Multiversity #6: Master Men – basically, it will be Nazi superheroes, in a reality formerly known as Earth X (aka Earth 10, he said, which hearkens back to Weapon X becoming Weapon Ten) where the Nazis won World War II and took over the world. What if baby Kal-El’s ship landed in the Sudetenland? Morrison says this is his epic Shakespearean Game of Thrones kind of heavy parallel world story, and it apparently opens with Hitler on the toilet reading Action Comics.

“Imagine you’re Superman,” Morrison explained, “and for the first 25 years of your life, you were working for Hitler, and then you realize ‘oh my god, it’s Hitler! Shit! Now I get it! Now I see who the baddie is!’ And he cleans up, and they create a utopia, but the utopia is based on the Nazi principles that he was indoctrinated with, so the architecture’s all this soaring, cheesy, sentimental, overwrought, overwritten, grotesque stuff. Everything’s overblown, everything’s wrong, everything’s ripe and ready for destruction in this culture, and Superman knows it, so you’ve got this conflicted character. Not only a Nazi Superman, but a Nazi Superman who knows that his entire society, although it looks utopian, is built on the bones of the dead and is ultimately wrong and must be destroyed.

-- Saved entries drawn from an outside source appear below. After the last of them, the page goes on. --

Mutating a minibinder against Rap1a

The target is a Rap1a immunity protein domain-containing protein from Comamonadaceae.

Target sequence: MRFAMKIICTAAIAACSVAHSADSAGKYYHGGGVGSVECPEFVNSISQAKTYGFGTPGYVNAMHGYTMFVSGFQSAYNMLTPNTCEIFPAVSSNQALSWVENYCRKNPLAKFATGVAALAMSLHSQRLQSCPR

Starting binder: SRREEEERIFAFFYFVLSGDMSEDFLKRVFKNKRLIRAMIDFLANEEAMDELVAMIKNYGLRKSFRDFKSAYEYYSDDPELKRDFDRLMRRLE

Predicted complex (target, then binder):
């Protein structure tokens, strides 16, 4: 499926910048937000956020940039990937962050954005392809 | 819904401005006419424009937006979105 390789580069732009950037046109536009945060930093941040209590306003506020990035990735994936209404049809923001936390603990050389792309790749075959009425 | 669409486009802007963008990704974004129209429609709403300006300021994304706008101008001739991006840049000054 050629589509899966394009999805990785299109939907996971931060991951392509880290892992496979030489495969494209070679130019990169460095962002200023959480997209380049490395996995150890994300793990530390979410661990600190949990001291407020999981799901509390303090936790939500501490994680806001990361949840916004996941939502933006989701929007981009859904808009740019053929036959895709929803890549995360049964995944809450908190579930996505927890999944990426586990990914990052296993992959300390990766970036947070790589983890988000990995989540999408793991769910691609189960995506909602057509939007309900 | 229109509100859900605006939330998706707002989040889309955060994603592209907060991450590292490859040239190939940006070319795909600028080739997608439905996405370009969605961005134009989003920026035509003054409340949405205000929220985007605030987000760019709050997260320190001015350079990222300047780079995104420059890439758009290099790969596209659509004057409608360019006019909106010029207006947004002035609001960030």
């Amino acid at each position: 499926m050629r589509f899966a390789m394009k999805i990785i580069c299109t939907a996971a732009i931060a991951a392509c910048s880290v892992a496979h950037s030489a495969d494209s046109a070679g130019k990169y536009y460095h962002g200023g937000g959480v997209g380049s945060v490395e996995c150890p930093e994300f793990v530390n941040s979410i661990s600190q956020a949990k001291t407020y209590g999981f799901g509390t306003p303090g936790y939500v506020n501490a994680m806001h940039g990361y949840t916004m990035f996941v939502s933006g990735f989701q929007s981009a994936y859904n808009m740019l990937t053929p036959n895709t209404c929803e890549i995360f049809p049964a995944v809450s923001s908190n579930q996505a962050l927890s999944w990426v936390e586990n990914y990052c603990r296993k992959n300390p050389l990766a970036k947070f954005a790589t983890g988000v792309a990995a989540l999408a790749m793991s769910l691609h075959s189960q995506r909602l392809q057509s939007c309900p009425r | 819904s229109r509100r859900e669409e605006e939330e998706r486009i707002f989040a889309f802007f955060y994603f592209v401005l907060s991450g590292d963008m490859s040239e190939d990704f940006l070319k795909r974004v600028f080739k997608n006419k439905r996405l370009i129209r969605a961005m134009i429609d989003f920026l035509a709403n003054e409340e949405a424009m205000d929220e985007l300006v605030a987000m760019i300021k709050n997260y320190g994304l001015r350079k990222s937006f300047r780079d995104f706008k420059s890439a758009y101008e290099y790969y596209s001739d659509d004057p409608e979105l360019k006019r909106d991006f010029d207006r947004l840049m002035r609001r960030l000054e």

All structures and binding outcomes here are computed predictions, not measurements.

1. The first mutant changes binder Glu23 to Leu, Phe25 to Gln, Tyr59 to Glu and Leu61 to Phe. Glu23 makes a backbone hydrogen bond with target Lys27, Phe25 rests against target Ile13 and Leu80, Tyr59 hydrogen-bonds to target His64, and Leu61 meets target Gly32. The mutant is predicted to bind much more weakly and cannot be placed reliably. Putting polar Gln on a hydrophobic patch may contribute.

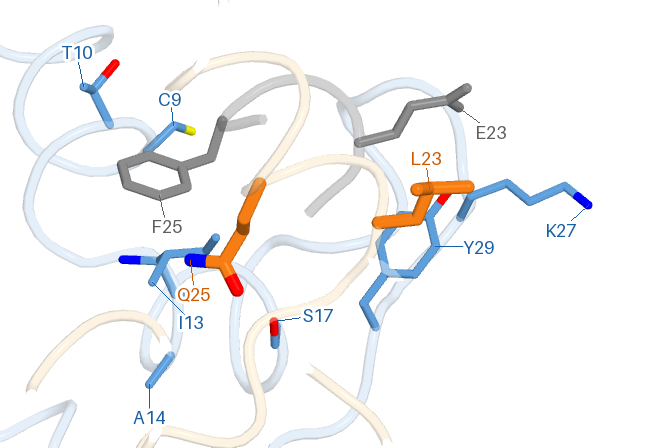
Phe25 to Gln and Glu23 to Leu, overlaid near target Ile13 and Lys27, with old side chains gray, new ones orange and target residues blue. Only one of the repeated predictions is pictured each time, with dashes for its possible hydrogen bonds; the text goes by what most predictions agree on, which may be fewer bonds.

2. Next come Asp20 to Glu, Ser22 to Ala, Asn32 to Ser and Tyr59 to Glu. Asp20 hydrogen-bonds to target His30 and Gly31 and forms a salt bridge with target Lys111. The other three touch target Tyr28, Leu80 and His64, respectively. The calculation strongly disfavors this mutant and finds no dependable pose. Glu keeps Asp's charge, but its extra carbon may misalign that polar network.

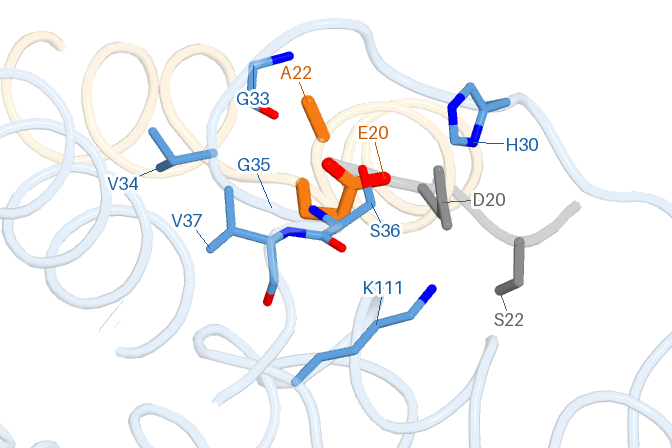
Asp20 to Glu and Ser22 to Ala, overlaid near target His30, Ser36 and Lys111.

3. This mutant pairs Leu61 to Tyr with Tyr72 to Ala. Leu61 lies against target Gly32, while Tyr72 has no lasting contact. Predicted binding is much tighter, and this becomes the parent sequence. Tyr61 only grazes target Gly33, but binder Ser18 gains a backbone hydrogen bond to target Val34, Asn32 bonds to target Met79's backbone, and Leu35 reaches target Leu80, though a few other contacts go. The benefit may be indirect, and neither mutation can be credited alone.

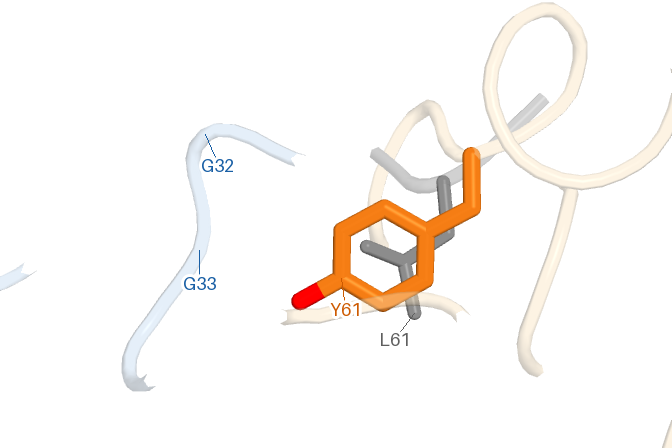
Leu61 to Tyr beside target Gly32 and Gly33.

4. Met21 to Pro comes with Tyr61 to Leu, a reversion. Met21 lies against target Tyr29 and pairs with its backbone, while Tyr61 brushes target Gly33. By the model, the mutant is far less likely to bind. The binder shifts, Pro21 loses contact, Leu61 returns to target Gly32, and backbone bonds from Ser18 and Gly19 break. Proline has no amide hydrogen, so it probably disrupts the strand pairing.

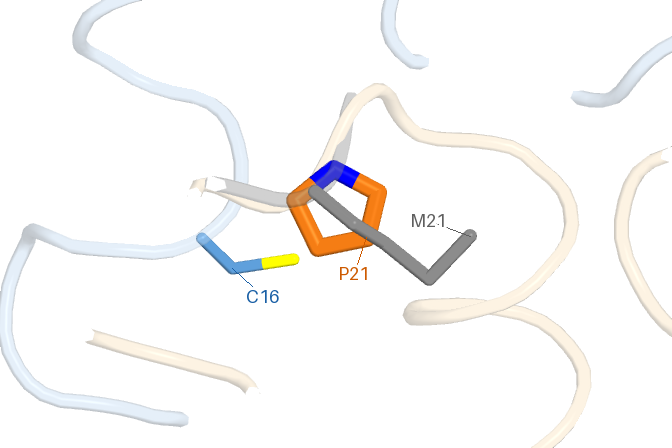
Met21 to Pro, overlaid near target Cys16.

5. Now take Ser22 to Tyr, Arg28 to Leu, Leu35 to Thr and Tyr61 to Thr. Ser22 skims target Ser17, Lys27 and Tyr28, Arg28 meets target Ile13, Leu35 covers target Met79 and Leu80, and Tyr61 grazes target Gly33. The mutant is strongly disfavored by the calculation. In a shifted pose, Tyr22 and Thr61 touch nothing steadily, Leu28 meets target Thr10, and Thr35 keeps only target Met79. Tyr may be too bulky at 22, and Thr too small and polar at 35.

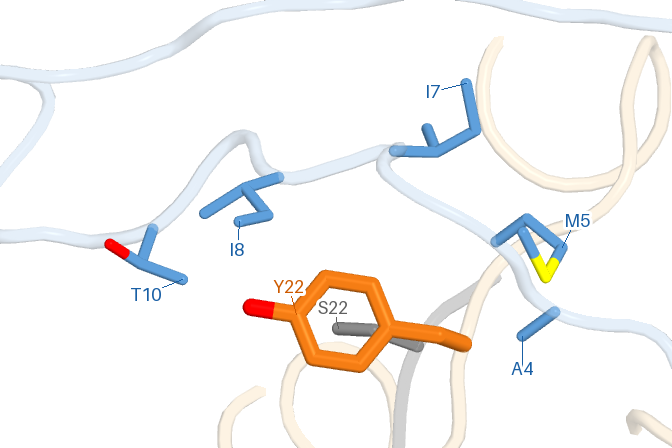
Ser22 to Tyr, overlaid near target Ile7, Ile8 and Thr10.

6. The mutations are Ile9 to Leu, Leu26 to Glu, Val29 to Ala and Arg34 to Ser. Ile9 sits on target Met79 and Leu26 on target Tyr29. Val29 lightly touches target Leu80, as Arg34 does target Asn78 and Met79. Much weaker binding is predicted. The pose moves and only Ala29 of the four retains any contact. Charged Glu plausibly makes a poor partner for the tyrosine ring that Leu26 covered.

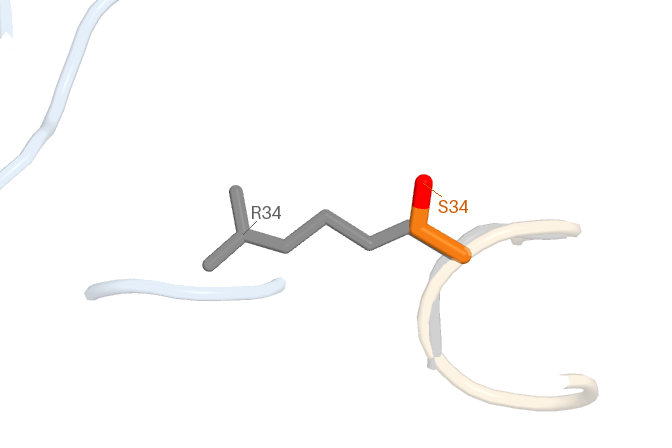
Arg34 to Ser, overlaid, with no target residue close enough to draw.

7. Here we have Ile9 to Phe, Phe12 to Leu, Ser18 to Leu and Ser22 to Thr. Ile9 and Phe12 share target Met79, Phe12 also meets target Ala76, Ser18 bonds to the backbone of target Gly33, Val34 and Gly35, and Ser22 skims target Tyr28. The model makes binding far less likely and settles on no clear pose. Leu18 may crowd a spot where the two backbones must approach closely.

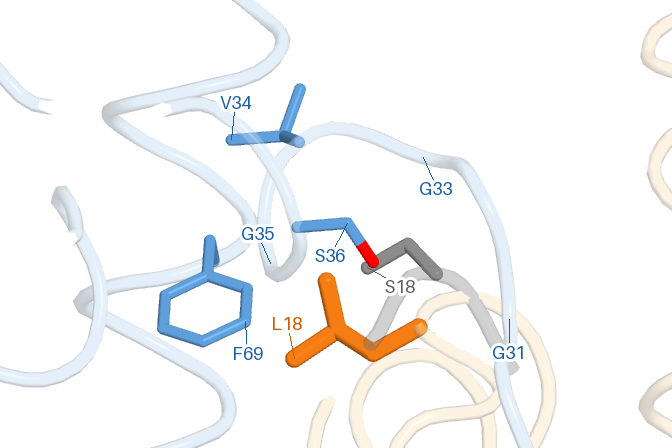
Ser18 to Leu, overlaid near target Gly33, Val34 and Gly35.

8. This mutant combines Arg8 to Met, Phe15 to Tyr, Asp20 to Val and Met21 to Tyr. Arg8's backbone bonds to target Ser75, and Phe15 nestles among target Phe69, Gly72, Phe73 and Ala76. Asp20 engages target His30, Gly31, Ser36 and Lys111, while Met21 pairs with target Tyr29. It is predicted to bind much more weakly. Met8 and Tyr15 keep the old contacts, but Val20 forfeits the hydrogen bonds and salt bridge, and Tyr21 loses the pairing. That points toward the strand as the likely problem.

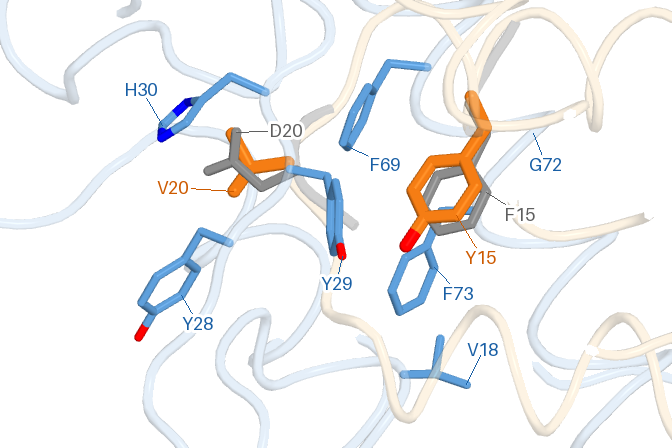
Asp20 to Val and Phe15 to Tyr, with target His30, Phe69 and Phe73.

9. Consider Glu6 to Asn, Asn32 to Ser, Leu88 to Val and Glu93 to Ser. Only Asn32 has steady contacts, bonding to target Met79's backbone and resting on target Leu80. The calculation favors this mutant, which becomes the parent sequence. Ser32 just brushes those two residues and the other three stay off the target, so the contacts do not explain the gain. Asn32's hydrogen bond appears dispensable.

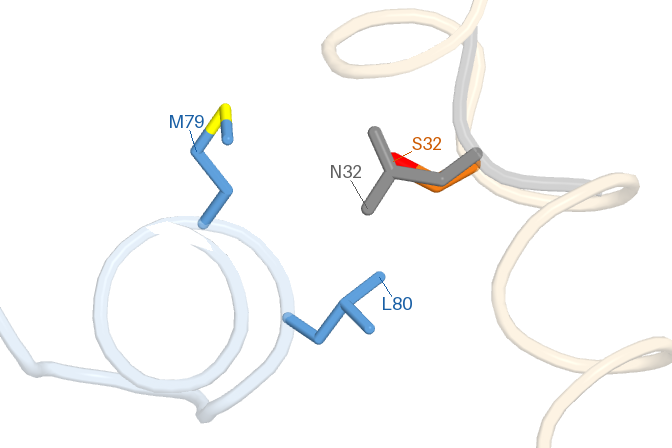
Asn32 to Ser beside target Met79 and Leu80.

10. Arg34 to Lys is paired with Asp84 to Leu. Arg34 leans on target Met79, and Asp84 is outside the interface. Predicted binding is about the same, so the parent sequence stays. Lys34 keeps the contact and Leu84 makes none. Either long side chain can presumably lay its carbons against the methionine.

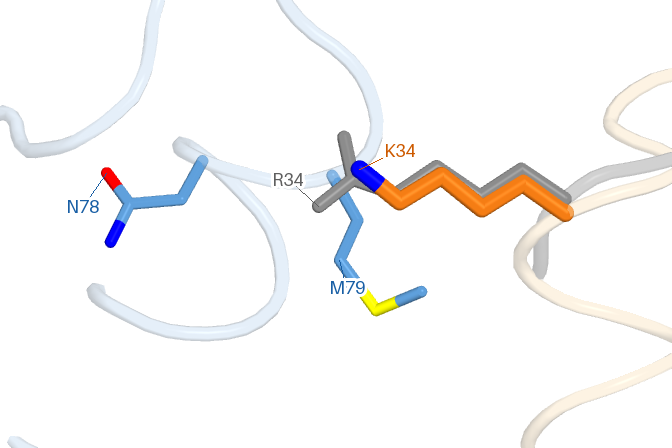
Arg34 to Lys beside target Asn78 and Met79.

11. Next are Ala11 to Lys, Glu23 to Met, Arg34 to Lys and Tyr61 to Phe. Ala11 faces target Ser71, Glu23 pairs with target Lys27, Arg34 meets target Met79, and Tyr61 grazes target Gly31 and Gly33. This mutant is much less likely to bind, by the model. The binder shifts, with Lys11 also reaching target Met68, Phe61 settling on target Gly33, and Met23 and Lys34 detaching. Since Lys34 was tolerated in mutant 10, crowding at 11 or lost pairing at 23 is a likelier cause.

“Into this come the Freedom Fighter characters, led by Uncle Sam, who is the last remnant of an America that was conquered in 1956, and he’s now gathered all the people that Hitler killed – give me your huddled masses, basically. The Freedom Fighters characters, we recast them all as Hitler’s enemies. Doll Man’s a Jehovah’s Witness, The Ray is gay, Black Condor’s a black man, Phantom Lady’s a gypsy – basically, all the people who Hitler persecuted and they suddenly come back. This is the return of the repressed.”

Multiversity #7: Ultra Comics. This is set in the real world – our actual world, the one you’re reading this article in. He claims they are using an amazing new technology to craft this issue that he can’t talk about or reveal, but he insisted that “this book is haunted!

“The Earth Prime one, the Ultra Comics,” Morrison told me, “it’s like a technology, it’s like we’ve discovered something you can do with comics that hasn’t been done. In terms of novelty, that’s really got me excited, you know? I don’t want to talk about what it is, because other people will latch onto it and probably use it before I get a chance. It’s so obvious, I can’t believe no one’s done this thing. It’s a haunted comic book! You will have an experience you’ve not had before. It’s a haunted comic book. It doesn’t involve anything that you’ve never seen in a comic book before. We use the old style technology of panels on a page and ink.”

“What would a superhero be like in this world?” he posited. “It’s not Kick-Ass and it’s not Batman. It’s something you have never seen before, and it’s for real and an actual superhero. We’re going to make a superhero in front of you.”

Then there will be a “guidebook” sort of issue that explains how the Multiverse works, and the final issue will head back to the same world of the first issue, tie it all together and wrap it all up.

Honestly, that all sounds pretty fascinating, and I think ‘alternate realities’ are the best places for Morrison to play around in, so he can be unfettered by troublesome continuity things. What say you?